Only the lines from the start of the entries through the line with "The two are" are wanted; please output them exactly.

Study material
━━━━━━
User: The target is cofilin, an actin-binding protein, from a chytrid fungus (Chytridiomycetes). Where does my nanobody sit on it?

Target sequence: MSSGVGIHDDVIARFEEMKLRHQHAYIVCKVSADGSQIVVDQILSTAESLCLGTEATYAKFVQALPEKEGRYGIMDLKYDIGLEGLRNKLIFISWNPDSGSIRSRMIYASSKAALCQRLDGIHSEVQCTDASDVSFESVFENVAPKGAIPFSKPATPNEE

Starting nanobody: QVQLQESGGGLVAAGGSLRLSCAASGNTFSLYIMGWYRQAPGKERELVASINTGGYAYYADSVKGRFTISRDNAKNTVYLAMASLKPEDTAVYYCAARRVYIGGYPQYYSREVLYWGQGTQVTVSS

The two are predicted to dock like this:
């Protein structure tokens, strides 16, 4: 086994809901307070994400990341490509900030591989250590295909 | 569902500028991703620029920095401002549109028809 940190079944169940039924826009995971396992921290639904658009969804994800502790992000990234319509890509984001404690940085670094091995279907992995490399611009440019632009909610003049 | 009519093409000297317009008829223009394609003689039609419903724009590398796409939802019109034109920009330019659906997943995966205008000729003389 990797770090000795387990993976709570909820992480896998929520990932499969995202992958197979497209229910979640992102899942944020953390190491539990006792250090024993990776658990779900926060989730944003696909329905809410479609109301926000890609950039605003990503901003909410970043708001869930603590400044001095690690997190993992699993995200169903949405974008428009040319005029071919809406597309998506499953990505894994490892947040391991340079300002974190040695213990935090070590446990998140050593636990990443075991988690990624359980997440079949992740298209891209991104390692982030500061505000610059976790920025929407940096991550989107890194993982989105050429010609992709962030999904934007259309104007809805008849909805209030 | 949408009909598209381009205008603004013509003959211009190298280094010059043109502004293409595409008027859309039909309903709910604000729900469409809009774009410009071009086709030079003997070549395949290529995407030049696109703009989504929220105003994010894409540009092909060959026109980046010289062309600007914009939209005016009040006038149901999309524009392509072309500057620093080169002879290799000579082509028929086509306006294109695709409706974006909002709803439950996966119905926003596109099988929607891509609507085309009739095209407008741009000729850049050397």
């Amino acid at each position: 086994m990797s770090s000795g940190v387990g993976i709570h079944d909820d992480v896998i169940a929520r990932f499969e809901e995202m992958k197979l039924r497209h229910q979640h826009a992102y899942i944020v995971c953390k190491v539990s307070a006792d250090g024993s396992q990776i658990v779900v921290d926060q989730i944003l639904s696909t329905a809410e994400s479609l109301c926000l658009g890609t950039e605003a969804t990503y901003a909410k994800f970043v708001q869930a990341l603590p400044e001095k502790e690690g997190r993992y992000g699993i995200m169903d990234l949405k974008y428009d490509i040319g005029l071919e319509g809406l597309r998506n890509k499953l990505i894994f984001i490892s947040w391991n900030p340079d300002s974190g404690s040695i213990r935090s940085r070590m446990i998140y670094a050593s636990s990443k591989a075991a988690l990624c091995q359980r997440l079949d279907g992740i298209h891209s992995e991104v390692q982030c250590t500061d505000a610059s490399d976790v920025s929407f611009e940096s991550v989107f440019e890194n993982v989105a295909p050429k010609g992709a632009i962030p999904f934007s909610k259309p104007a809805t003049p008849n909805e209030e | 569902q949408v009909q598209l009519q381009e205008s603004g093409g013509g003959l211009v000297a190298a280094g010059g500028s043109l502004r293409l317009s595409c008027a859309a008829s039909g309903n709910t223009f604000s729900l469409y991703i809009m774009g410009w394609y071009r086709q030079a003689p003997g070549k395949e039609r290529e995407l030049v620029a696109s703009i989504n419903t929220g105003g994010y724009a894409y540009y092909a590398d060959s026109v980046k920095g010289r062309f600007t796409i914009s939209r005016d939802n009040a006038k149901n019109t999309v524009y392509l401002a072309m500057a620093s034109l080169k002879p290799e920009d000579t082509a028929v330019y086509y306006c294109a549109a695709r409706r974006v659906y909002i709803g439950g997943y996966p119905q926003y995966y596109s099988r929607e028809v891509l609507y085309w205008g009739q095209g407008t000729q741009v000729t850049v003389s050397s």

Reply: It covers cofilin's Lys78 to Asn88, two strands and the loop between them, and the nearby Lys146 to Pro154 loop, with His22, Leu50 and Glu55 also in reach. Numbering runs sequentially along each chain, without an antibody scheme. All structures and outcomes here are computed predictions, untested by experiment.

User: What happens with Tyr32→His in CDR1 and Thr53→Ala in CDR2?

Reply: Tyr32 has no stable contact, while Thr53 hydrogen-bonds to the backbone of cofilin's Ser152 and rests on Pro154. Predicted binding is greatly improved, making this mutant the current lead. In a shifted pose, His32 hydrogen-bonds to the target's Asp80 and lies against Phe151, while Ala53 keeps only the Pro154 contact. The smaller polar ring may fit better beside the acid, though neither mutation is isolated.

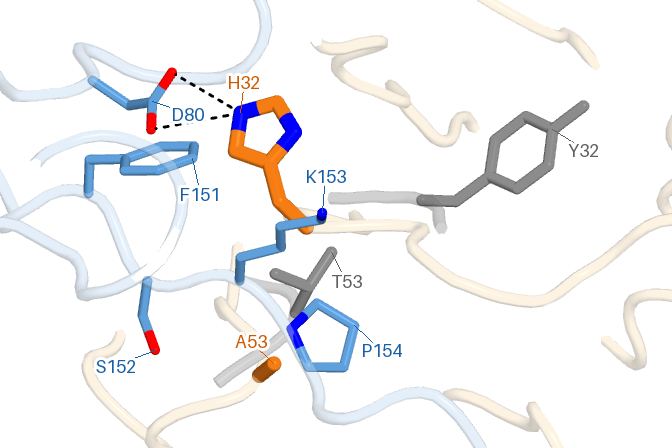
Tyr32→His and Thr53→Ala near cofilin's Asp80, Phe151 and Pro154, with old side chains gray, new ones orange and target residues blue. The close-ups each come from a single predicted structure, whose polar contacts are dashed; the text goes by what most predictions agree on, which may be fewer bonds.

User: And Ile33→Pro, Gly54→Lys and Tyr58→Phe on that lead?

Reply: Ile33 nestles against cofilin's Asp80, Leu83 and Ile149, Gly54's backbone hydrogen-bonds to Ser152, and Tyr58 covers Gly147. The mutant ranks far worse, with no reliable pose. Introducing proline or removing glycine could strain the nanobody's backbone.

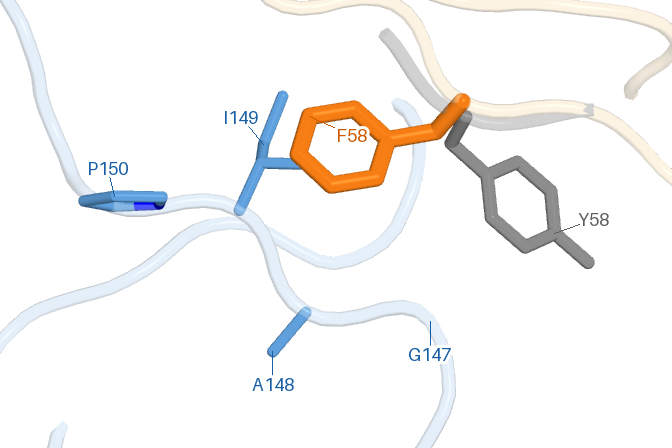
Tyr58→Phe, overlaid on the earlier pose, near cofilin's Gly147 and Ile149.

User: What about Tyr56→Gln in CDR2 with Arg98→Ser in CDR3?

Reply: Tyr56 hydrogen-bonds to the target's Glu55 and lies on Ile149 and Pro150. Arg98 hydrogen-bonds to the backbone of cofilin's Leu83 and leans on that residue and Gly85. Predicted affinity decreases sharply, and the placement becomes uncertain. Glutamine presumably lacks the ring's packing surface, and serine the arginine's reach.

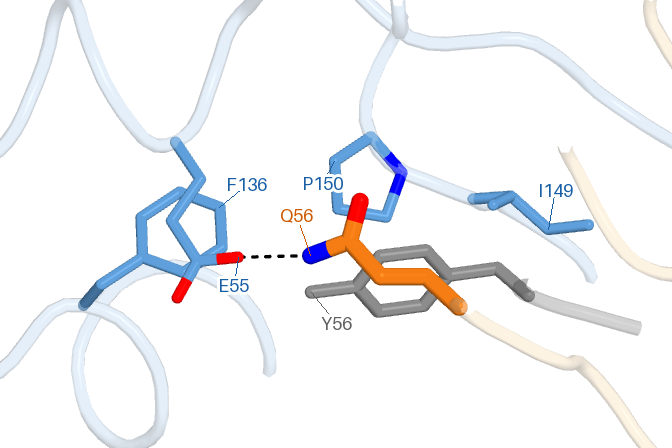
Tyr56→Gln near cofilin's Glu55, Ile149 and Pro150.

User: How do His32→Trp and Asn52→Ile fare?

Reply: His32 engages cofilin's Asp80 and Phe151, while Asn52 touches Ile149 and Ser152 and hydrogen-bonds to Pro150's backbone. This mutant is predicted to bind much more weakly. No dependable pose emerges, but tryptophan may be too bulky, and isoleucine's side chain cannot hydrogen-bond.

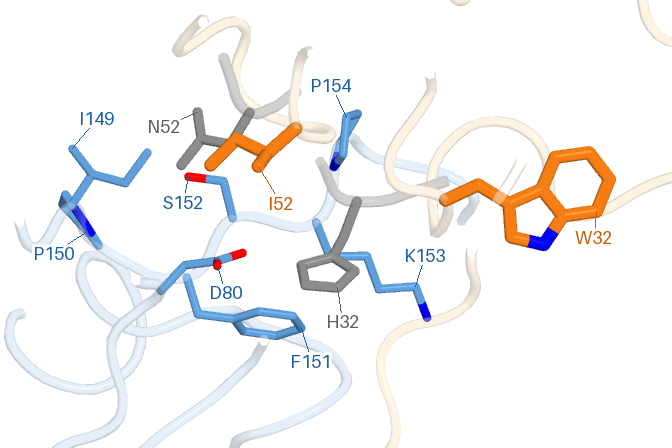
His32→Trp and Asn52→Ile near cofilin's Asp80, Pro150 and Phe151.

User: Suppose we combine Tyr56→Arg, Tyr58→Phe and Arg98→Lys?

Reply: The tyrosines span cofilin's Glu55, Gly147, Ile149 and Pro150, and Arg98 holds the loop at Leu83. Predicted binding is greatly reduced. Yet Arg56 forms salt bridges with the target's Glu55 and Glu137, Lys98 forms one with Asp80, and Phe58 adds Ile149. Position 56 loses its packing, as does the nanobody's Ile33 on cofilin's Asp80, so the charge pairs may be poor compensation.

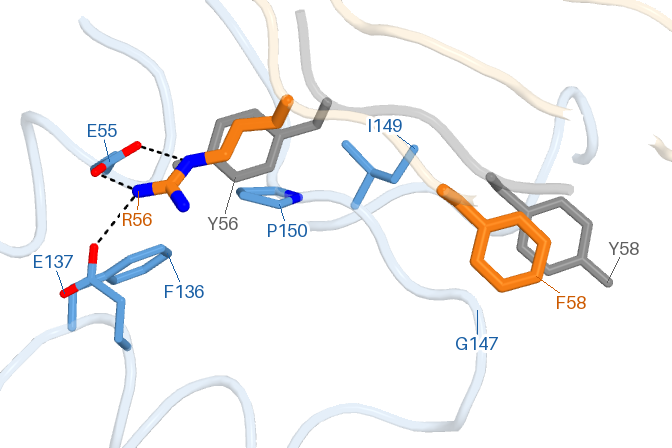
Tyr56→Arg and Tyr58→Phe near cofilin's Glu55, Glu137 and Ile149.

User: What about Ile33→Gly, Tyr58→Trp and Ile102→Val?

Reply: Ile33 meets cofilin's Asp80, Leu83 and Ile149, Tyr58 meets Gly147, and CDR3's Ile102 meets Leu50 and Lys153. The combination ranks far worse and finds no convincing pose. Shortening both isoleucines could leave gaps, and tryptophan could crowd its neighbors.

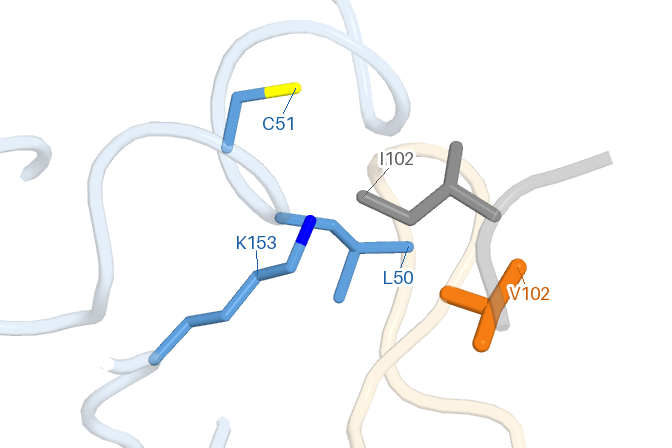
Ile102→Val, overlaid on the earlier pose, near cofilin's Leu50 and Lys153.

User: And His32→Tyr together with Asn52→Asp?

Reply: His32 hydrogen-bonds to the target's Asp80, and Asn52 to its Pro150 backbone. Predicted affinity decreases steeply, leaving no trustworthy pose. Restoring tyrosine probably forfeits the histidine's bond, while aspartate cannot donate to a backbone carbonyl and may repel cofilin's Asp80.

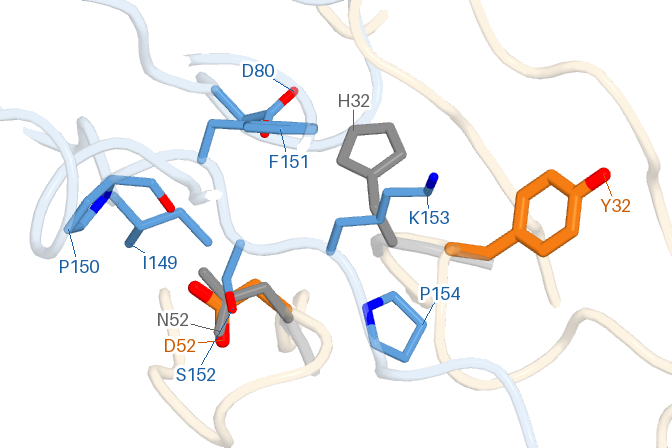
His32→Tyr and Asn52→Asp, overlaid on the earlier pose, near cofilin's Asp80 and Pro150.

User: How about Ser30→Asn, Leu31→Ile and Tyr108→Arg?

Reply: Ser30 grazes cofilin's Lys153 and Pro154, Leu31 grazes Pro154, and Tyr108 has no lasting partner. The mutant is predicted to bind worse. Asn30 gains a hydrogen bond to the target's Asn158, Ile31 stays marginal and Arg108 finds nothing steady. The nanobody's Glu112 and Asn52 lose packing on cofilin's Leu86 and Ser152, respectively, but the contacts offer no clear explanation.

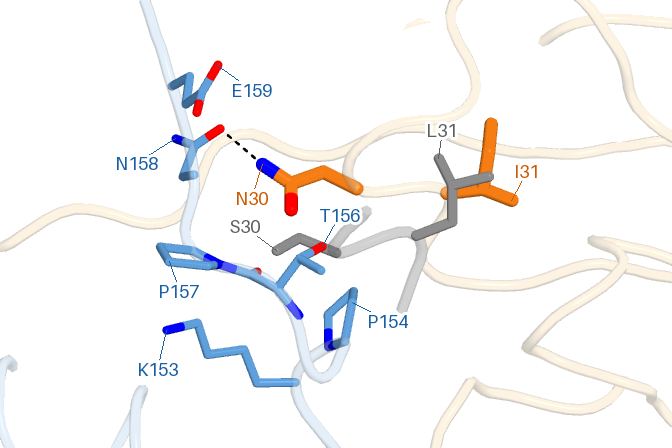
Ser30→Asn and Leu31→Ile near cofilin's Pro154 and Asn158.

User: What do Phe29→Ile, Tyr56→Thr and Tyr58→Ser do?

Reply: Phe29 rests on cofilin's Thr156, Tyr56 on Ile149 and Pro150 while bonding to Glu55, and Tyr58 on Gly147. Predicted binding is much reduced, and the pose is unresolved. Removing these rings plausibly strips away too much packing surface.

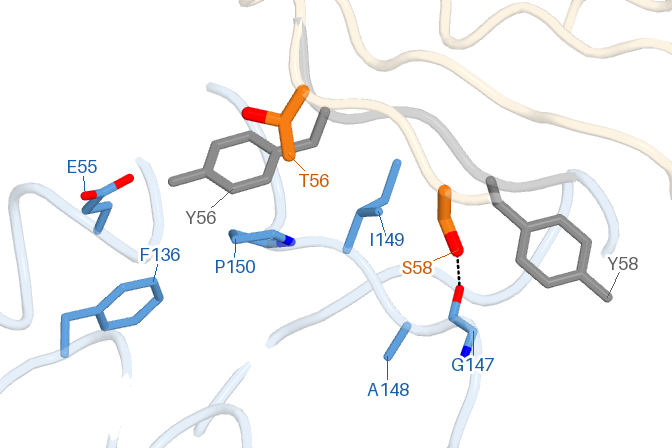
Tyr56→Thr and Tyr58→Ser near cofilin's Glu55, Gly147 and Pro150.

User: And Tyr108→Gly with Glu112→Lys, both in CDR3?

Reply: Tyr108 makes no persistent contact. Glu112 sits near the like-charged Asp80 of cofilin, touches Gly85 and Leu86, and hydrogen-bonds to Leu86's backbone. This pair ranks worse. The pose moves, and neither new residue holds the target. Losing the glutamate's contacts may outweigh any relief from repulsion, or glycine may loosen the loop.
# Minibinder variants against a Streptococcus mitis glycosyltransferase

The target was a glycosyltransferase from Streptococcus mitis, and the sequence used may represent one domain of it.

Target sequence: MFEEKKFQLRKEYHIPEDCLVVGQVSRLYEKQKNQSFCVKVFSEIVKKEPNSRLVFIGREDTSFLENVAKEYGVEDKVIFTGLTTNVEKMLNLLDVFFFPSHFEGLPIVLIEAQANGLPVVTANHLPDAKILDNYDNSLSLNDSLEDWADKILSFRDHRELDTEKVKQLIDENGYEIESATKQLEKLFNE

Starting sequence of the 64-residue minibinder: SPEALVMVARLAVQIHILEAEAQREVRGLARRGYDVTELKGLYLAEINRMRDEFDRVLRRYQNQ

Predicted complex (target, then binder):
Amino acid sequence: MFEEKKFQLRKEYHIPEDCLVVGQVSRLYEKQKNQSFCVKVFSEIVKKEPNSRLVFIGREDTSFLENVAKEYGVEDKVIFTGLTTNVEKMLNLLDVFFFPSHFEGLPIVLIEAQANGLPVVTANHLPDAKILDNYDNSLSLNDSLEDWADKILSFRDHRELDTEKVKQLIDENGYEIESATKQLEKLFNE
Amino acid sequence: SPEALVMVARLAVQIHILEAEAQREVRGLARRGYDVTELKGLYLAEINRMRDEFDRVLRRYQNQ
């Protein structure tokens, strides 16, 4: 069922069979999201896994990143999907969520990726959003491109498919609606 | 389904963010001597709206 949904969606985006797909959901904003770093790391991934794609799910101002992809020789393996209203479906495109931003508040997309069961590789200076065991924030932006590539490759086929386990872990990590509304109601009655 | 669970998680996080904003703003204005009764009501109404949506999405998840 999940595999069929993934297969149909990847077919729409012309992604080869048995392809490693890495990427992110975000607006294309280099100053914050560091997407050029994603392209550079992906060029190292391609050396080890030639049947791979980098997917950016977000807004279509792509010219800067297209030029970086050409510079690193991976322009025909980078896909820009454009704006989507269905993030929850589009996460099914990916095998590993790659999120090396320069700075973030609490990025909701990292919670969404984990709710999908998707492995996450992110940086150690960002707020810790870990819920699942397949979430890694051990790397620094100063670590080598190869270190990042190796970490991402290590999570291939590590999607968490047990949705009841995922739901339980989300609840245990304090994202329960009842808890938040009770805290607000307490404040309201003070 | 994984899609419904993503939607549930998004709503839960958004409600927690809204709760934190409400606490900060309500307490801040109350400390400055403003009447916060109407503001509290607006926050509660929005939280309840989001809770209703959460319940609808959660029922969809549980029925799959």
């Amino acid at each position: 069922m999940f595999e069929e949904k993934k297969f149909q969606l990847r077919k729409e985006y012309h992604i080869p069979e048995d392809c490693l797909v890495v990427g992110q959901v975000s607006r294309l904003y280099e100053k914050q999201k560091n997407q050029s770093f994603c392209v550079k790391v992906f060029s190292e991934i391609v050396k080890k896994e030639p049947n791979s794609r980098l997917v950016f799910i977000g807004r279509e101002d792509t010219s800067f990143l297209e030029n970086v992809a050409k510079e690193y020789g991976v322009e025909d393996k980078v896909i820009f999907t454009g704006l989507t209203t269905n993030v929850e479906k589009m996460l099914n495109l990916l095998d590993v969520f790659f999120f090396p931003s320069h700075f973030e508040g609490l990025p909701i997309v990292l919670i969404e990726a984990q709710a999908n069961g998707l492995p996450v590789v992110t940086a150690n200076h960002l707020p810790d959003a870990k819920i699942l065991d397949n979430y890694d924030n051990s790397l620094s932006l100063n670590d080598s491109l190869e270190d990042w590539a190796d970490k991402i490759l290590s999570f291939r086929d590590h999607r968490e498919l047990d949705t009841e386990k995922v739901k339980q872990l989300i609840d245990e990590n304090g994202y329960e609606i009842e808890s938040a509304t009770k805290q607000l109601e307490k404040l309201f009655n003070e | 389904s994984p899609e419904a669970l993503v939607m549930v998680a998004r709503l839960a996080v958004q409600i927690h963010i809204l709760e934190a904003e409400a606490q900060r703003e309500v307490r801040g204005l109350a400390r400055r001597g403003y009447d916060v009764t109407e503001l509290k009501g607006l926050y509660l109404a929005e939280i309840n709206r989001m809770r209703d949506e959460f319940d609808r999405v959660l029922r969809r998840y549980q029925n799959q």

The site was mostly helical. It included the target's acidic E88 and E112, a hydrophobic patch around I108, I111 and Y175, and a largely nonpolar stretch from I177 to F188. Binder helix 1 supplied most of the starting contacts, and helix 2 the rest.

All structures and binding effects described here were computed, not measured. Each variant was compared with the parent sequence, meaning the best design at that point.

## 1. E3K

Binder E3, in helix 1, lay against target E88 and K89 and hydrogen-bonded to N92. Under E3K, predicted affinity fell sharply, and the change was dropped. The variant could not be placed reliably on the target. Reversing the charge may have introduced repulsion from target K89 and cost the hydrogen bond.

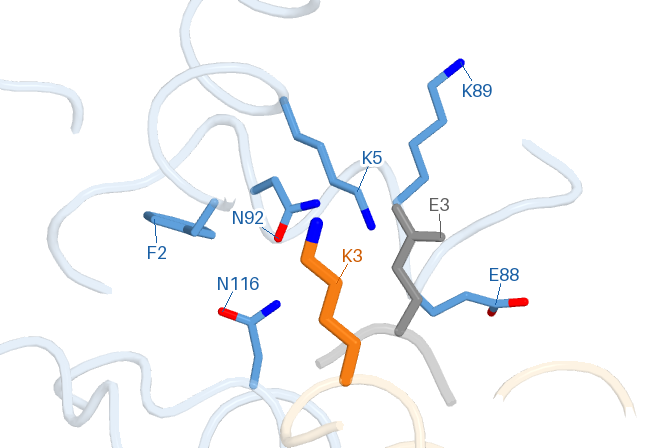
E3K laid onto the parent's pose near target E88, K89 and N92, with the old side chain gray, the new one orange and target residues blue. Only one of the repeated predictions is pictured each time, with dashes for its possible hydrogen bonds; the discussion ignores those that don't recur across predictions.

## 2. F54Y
━━━━━━
Written response
User: The target is cofilin, an actin-binding protein, from a chytrid fungus (Chytridiomycetes). Where does my nanobody sit on it?

Target sequence: MSSGVGIHDDVIARFEEMKLRHQHAYIVCKVSADGSQIVVDQILSTAESLCLGTEATYAKFVQALPEKEGRYGIMDLKYDIGLEGLRNKLIFISWNPDSGSIRSRMIYASSKAALCQRLDGIHSEVQCTDASDVSFESVFENVAPKGAIPFSKPATPNEE

Starting nanobody: QVQLQESGGGLVAAGGSLRLSCAASGNTFSLYIMGWYRQAPGKERELVASINTGGYAYYADSVKGRFTISRDNAKNTVYLAMASLKPEDTAVYYCAARRVYIGGYPQYYSREVLYWGQGTQVTVSS

The two are predicted to dock like this:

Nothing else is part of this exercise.